There are many different types of study aids that may be beneficial depending on your needs. Some study aids, like hornbooks, subject summaries, and outlines are useful throughout the semester to familiarize yourself with concepts as you discuss them in class. These aids can help you review topics as you study for finals as well. Case briefs provide a framework for your classroom learning and give you a commercial brief to compare your briefing style against. Other study aids are helpful for information retention as you approach finals. Exam review and flashcards are two ways to review large amounts of information quickly. As you become familiar with study aids, you may gravitate towards a certain style of supplement or vary the supplement style for different courses depending on your needs.
Hornbooks are the most scholarly type of study aid. Hornbooks are frequently written by legal scholars and include citations to leading cases, statutes, and other secondary sources. Hornbooks provide a very detailed discussion of a point of law. These study aids are a useful resource when you are beginning a research project or need an in-depth discussion of a particular topic. Among the hornbook series are Concepts and Insights, Concise Hornbook, and Student Treatise.
Subject summaries provide a concise narrative of an area of law, and they are typically written by experts in the field. Summaries are a good resource when you are beginning a new topic. Many include sample questions and can also help you refresh your memory before exams. Some subject summaries are detailed while others provide a broad overview. Reference librarians are happy to discuss which series may be most useful depending on your needs. Examples & Explanations, Glannon Guides, ...In a Nutshell, Short and Happy Guides, and Inside series feature this type of summary.
Subject outlines present a descriptive framework of basic legal principles. Outlines explain rules and provide the theory behind them. These may be cross-referenced to a specific casebook. Subject outlines may be helpful before beginning a new topic in class or in preparing for exams, but do not contain sufficient detail to replace the outlining process.

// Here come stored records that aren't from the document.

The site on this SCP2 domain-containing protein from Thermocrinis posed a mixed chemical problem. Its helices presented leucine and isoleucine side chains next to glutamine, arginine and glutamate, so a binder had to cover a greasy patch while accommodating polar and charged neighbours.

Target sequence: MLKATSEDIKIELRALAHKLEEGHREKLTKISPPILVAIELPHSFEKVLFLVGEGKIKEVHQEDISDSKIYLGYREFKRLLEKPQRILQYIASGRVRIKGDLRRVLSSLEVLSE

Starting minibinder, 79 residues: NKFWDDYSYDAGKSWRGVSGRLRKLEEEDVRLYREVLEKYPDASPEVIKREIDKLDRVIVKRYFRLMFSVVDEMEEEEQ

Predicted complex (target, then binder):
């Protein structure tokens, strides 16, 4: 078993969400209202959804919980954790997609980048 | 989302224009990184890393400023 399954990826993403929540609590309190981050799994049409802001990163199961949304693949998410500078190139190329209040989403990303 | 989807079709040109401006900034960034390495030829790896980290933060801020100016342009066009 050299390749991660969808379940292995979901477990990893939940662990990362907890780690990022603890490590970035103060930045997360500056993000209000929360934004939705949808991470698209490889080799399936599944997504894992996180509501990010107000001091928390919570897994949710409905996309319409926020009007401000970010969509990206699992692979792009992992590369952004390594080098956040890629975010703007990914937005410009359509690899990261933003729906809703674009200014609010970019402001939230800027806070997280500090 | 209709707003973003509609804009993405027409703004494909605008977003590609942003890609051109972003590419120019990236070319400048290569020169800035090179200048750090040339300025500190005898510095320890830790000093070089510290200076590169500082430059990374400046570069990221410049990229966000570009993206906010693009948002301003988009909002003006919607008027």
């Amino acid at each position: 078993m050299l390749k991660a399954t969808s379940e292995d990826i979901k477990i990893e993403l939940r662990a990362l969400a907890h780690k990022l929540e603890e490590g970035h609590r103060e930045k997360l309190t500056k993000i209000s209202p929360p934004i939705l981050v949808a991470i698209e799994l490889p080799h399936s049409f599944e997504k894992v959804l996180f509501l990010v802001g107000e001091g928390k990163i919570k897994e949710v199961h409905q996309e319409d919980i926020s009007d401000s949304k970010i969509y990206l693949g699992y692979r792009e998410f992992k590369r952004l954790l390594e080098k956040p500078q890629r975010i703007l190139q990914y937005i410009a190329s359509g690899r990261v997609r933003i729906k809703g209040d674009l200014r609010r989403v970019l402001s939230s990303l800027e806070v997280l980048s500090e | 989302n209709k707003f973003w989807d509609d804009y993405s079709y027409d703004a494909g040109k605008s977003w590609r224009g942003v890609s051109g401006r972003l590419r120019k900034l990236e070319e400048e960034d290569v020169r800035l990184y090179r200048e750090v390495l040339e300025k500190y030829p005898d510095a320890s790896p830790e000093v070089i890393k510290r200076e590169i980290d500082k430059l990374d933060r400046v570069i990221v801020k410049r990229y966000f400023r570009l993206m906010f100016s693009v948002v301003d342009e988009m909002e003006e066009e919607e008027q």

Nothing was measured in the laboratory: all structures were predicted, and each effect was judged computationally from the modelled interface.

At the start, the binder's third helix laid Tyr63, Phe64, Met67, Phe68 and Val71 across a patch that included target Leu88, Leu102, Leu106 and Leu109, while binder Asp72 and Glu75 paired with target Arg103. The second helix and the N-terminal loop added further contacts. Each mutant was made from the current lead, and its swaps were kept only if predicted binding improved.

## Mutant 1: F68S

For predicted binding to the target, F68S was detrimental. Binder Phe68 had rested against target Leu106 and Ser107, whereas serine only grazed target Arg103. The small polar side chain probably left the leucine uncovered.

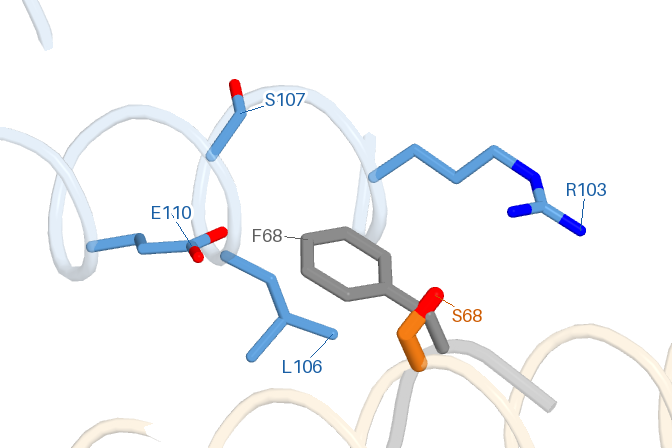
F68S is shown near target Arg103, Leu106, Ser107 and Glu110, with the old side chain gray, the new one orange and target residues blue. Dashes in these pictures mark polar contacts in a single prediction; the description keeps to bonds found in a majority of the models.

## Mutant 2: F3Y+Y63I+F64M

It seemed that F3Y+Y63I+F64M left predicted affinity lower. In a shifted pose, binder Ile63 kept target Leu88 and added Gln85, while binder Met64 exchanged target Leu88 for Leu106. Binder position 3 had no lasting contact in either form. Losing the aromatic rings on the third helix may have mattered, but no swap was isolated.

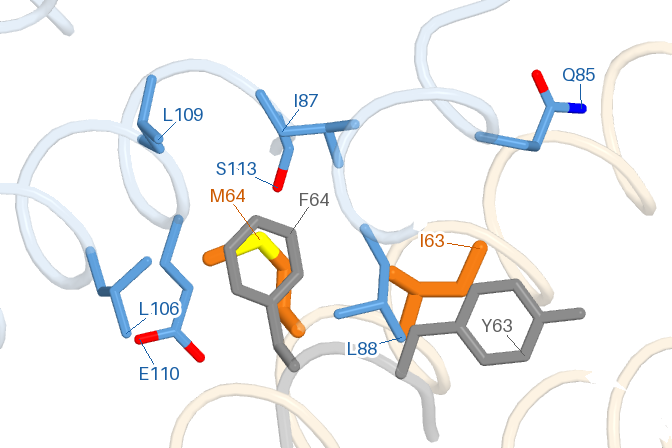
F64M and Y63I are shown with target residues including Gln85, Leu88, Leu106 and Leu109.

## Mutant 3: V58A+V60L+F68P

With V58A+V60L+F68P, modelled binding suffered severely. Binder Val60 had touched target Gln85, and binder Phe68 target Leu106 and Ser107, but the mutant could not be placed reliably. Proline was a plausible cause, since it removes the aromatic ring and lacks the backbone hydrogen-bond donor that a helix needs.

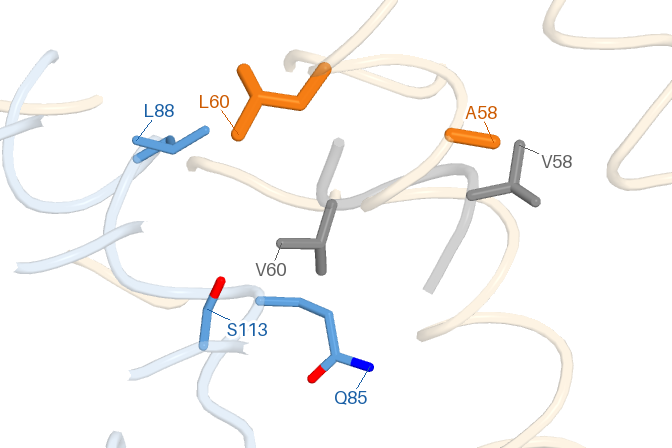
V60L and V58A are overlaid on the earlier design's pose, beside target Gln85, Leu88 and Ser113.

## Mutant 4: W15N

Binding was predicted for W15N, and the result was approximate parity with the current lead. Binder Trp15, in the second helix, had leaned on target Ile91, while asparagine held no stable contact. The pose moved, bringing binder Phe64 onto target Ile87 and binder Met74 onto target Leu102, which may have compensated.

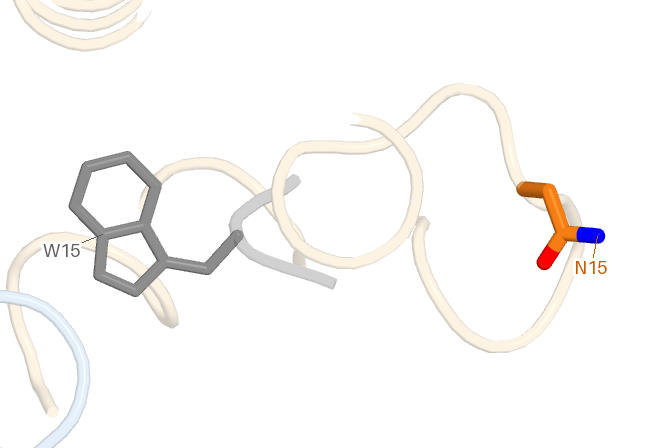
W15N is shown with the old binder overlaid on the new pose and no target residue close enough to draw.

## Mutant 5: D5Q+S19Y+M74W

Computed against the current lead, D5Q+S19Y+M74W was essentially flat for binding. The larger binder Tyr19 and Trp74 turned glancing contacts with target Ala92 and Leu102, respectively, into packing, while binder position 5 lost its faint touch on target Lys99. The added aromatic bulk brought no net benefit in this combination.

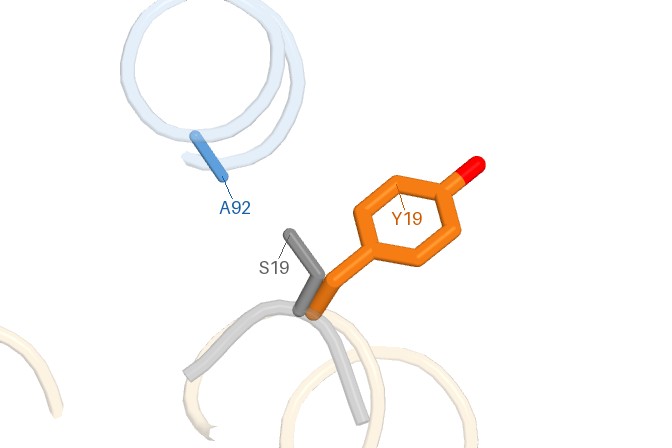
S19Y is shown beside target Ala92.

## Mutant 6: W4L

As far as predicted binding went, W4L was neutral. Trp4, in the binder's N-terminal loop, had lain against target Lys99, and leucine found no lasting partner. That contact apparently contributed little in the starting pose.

Black Letter Outlines, Gilbert Law Summaries, and Emanuel Law Outlines are all subject outline series.
Case briefs outline the cases included in major casebooks. These materials help you compare your analysis to commercially available case briefs and strengthen your ability to analyze cases when used as a supplement to your own briefing. High Court Case Summaries, Legallines, and Casenote Legal Briefs series are case brief formats.
Exam reviews primarily consist of sample essays and multiple-choice questions and answers. These are most helpful when preparing for exams and learning exam-taking skills. Exam reviews do not contain the substance of a course and are most useful to test knowledge of a large amount of information before an exam. If your professor makes past exams available, these give a better sense of an individual instructor's exam style and may prove more helpful than commercial exam reviews. Exam Pro and Finals: Law School Exam series are commercial exam reviews. The Acing and Emanuel CrunchTime series take a slightly different format by providing flowchart-style checklists to show students how to analyze questions.
Flashcards help some students remember a large amount of information quickly. These cards provide a question on one side and a brief answer on the other. Repeated use of flashcards can help with information retention, but these offer a very simplistic overview of the law.
Study aids from audio series offer an alternative method for retaining information. Some students find these auditory supplements helpful to review information while commuting, working out, or participating in other activities. Sum and Substance, Law School Legends, and In Other Words series are all audio formats.